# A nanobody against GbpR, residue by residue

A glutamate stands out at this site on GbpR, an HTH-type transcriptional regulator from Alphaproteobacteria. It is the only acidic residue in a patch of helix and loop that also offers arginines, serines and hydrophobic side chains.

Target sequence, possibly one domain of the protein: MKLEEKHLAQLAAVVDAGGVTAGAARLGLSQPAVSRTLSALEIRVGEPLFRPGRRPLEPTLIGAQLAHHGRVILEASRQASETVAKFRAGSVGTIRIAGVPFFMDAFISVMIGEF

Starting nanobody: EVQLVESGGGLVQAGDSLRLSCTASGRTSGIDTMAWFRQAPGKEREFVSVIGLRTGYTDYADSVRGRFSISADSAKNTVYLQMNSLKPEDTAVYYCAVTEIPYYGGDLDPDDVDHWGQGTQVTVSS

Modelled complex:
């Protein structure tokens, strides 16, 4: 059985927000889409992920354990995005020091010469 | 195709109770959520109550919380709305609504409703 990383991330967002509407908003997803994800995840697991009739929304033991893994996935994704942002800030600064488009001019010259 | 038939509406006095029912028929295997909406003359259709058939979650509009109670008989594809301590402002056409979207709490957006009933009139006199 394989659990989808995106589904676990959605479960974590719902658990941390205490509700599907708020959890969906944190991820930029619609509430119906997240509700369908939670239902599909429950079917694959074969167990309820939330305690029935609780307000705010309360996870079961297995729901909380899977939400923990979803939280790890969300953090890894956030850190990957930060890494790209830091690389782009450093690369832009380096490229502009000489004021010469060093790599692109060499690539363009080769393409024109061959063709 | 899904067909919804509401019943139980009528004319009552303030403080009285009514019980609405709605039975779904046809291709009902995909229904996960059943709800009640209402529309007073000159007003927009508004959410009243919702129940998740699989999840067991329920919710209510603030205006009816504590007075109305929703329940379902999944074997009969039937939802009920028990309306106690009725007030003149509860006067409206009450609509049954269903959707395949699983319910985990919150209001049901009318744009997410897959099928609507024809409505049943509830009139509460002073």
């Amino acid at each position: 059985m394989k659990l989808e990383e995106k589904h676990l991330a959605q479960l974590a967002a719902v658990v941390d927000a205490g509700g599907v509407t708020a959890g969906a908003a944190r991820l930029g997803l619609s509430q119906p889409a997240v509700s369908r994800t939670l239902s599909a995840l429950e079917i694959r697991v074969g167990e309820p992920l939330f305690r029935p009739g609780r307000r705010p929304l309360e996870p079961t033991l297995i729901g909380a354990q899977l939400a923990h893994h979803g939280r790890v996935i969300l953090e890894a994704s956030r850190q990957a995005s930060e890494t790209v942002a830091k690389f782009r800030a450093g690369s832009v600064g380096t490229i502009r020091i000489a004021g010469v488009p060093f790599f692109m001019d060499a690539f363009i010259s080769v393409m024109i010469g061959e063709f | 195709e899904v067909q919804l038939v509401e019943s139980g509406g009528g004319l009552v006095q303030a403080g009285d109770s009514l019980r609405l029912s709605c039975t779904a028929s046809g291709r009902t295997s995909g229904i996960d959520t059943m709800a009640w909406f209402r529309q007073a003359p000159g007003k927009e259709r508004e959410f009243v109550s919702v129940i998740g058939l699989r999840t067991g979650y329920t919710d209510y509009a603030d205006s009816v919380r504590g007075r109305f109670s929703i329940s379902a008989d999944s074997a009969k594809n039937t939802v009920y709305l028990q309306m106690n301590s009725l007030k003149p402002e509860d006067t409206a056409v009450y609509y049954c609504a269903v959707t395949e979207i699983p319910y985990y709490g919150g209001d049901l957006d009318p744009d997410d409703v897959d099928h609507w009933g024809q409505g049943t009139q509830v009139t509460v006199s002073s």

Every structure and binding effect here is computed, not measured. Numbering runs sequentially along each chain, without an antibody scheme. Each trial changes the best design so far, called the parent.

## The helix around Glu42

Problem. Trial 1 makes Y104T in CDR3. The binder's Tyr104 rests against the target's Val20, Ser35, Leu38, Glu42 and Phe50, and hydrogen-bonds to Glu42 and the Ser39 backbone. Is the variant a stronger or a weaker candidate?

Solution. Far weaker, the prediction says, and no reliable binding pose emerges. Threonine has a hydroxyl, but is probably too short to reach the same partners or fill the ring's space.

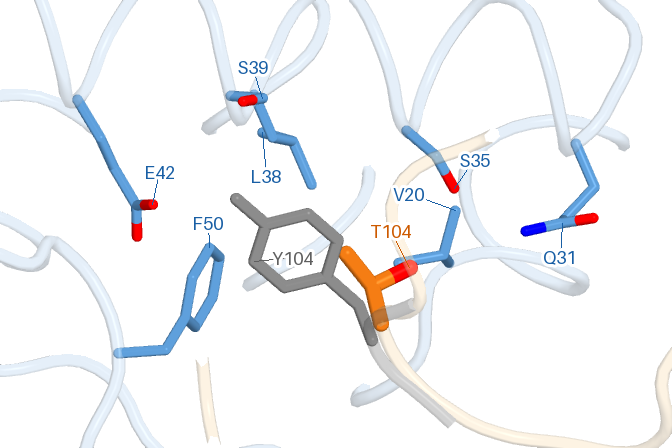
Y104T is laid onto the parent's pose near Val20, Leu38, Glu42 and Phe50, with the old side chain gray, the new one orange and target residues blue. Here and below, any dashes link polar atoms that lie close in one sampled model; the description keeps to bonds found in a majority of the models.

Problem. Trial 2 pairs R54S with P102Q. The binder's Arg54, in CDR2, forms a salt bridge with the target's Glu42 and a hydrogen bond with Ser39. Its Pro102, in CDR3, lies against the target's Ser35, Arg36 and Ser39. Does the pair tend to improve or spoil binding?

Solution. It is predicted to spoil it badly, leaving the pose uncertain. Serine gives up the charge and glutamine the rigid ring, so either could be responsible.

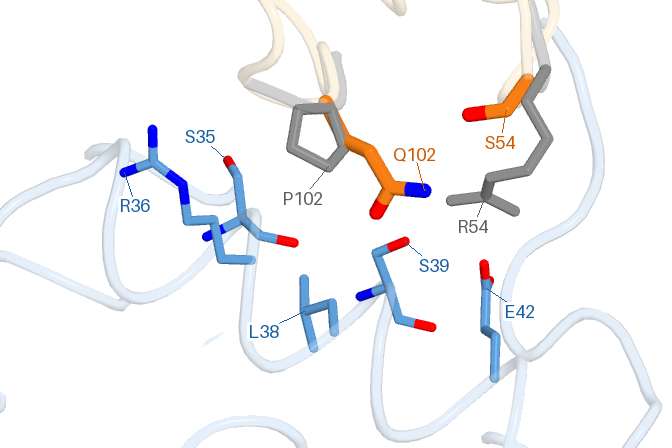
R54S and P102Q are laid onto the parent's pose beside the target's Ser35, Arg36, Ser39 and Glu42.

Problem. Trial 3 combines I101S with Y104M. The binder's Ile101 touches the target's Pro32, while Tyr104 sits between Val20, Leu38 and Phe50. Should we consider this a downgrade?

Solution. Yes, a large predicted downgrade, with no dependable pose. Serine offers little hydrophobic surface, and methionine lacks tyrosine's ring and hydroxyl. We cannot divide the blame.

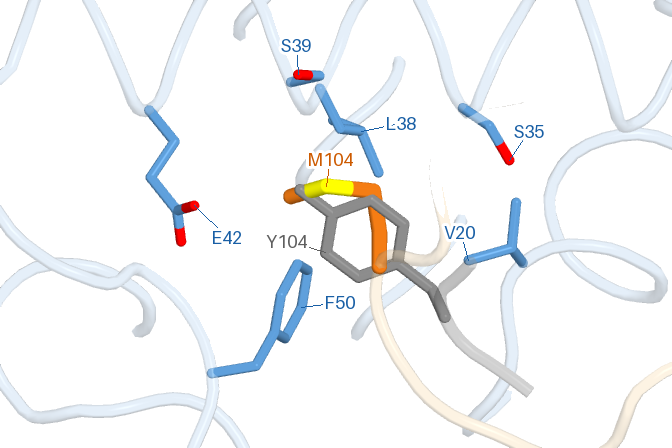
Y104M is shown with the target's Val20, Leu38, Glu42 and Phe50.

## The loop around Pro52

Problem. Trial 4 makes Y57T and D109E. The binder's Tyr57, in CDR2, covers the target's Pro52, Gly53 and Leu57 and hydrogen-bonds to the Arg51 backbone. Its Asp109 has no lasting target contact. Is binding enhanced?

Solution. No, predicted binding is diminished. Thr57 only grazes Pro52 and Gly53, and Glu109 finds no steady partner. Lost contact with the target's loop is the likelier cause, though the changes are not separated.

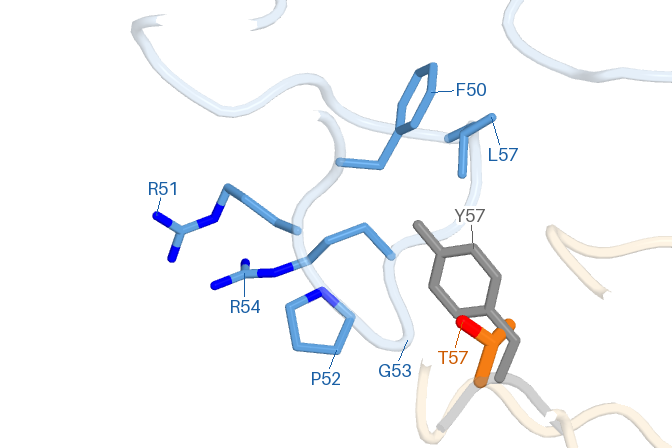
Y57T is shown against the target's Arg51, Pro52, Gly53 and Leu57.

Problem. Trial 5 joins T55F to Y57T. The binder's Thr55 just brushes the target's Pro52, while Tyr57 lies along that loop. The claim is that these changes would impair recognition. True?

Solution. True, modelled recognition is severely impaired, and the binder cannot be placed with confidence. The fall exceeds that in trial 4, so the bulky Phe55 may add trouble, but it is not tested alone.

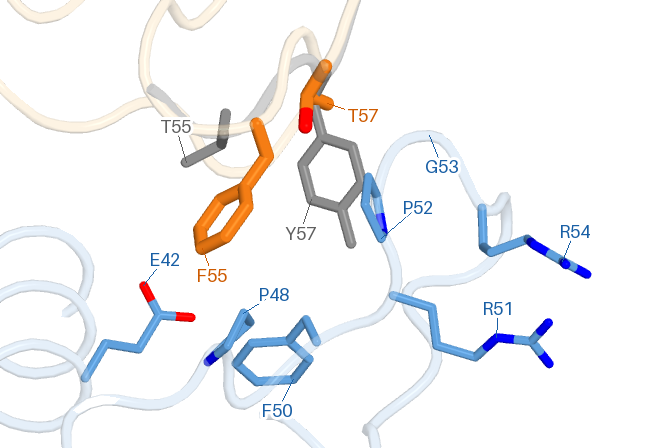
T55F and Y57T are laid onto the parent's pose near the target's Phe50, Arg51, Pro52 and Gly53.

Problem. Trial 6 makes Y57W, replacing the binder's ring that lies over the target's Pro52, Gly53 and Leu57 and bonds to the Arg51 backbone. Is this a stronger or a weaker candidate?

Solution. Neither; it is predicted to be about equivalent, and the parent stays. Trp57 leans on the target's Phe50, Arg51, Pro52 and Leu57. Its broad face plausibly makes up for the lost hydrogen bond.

▸ **WHAT TO WORK ON**: Where does "nanobody" appear in the listing? Show every line that has it.

▸ **COMPLETED TASK**:
# A nanobody against GbpR, residue by residue
Starting nanobody: EVQLVESGGGLVQAGDSLRLSCTASGRTSGIDTMAWFRQAPGKEREFVSVIGLRTGYTDYADSVRGRFSISADSAKNTVYLQMNSLKPEDTAVYYCAVTEIPYYGGDLDPDDVDHWGQGTQVTVSS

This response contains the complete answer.